如所周知,中唐開始的藩鎮割據局麵,至五代時進一步造成武夫跋扈、悍將稱雄的後果。此時,不僅普通文官地位淪落,仰承武夫鼻息,縱然是宰相也要對掌管兵權的樞密使惟命是從。如後漢時軍帥史弘肇宣稱:“安朝廷,定禍亂”者,隻須長槍大劍,“至如毛錐子(即毛筆)焉足用哉!”而且皇權式微,諸割據政權帝王的威信掃地。如後晉時大將安重榮便說:“天子,兵強馬壯者當為之,寧有種耶!”數十年間,王朝更替頻仍,文官武將之間的關係嚴重失衡,割據局麵愈演愈烈,史稱“豆分瓜剖”。與此同時,社會上還形成了強烈的“重武輕文”之風,世人大都視軍旅為發跡要途,甚至許多文人學子也棄文從武。如曆仕三朝節鎮的焦繼勳,早年喜好讀書,但以後卻發誓道:“大丈夫當立功異域,取萬戶侯,豈能孜孜事筆硯哉?”

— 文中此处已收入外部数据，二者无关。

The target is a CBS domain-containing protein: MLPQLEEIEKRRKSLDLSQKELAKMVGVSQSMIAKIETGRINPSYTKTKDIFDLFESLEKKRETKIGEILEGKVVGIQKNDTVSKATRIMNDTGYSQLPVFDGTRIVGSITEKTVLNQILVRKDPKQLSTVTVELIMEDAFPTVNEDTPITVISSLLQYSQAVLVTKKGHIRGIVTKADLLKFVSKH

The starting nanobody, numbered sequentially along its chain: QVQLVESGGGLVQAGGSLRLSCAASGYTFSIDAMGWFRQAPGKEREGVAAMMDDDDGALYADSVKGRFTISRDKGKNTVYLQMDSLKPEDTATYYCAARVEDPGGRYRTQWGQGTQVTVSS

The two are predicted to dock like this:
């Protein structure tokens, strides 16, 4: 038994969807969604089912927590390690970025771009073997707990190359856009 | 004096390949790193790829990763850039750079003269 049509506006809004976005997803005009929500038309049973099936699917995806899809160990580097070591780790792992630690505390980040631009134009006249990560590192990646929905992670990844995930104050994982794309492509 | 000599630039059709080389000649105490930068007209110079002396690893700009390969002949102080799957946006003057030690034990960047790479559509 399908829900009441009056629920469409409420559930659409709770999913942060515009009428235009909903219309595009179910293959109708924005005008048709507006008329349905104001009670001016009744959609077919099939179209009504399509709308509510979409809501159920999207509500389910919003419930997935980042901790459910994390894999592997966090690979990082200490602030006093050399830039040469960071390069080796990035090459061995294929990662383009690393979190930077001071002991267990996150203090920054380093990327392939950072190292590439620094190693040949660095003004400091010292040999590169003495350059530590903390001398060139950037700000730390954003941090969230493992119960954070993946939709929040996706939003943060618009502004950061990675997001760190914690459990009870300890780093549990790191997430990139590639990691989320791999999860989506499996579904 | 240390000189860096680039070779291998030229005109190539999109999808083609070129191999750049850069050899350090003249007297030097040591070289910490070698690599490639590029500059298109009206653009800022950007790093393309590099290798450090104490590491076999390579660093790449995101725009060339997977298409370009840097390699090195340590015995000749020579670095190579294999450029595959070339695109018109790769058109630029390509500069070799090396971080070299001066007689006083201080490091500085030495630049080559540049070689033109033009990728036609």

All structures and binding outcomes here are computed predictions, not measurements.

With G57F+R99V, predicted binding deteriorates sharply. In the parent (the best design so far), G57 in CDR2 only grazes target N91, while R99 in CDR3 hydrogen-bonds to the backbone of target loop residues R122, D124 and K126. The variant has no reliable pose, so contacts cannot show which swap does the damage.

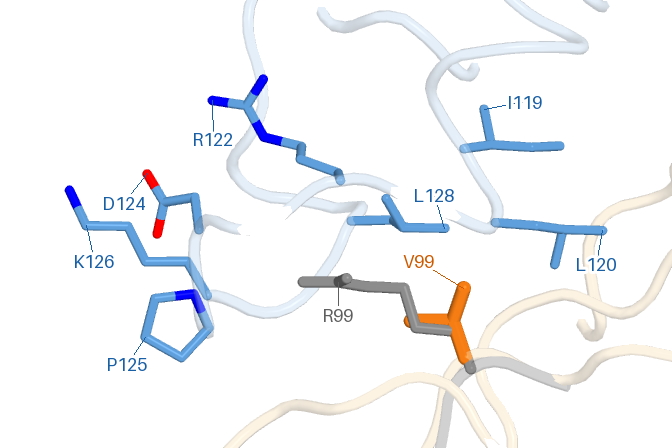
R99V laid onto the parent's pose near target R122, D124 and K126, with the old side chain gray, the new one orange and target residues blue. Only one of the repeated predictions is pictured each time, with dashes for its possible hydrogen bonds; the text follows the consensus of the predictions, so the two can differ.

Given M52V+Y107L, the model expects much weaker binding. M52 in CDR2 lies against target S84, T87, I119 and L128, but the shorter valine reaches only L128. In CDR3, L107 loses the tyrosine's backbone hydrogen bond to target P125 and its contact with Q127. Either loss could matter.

在上述背景之下,通過兵變上台的趙宋王朝,麵臨的最大威脅便是擁兵自重的武將勢力。正因為如此,北宋開國伊始,便全力強化中央集權,采取了諸如“杯酒釋兵權”、“後苑之宴”等一係列“收兵權”的措施,以重新確立天子的權威。但是,宋初統治者過度汲取了五代悍將跋扈和“重武輕文”風氣危害的教訓,逐步對武將隊伍進行了前所未有的抑製和打擊,從而使其精神狀態發生巨大的轉變。可以說,在實施這一方針政策的過程中,宋太祖朝首開其端,而在宋太宗朝則不遺餘力,並大大走過了頭。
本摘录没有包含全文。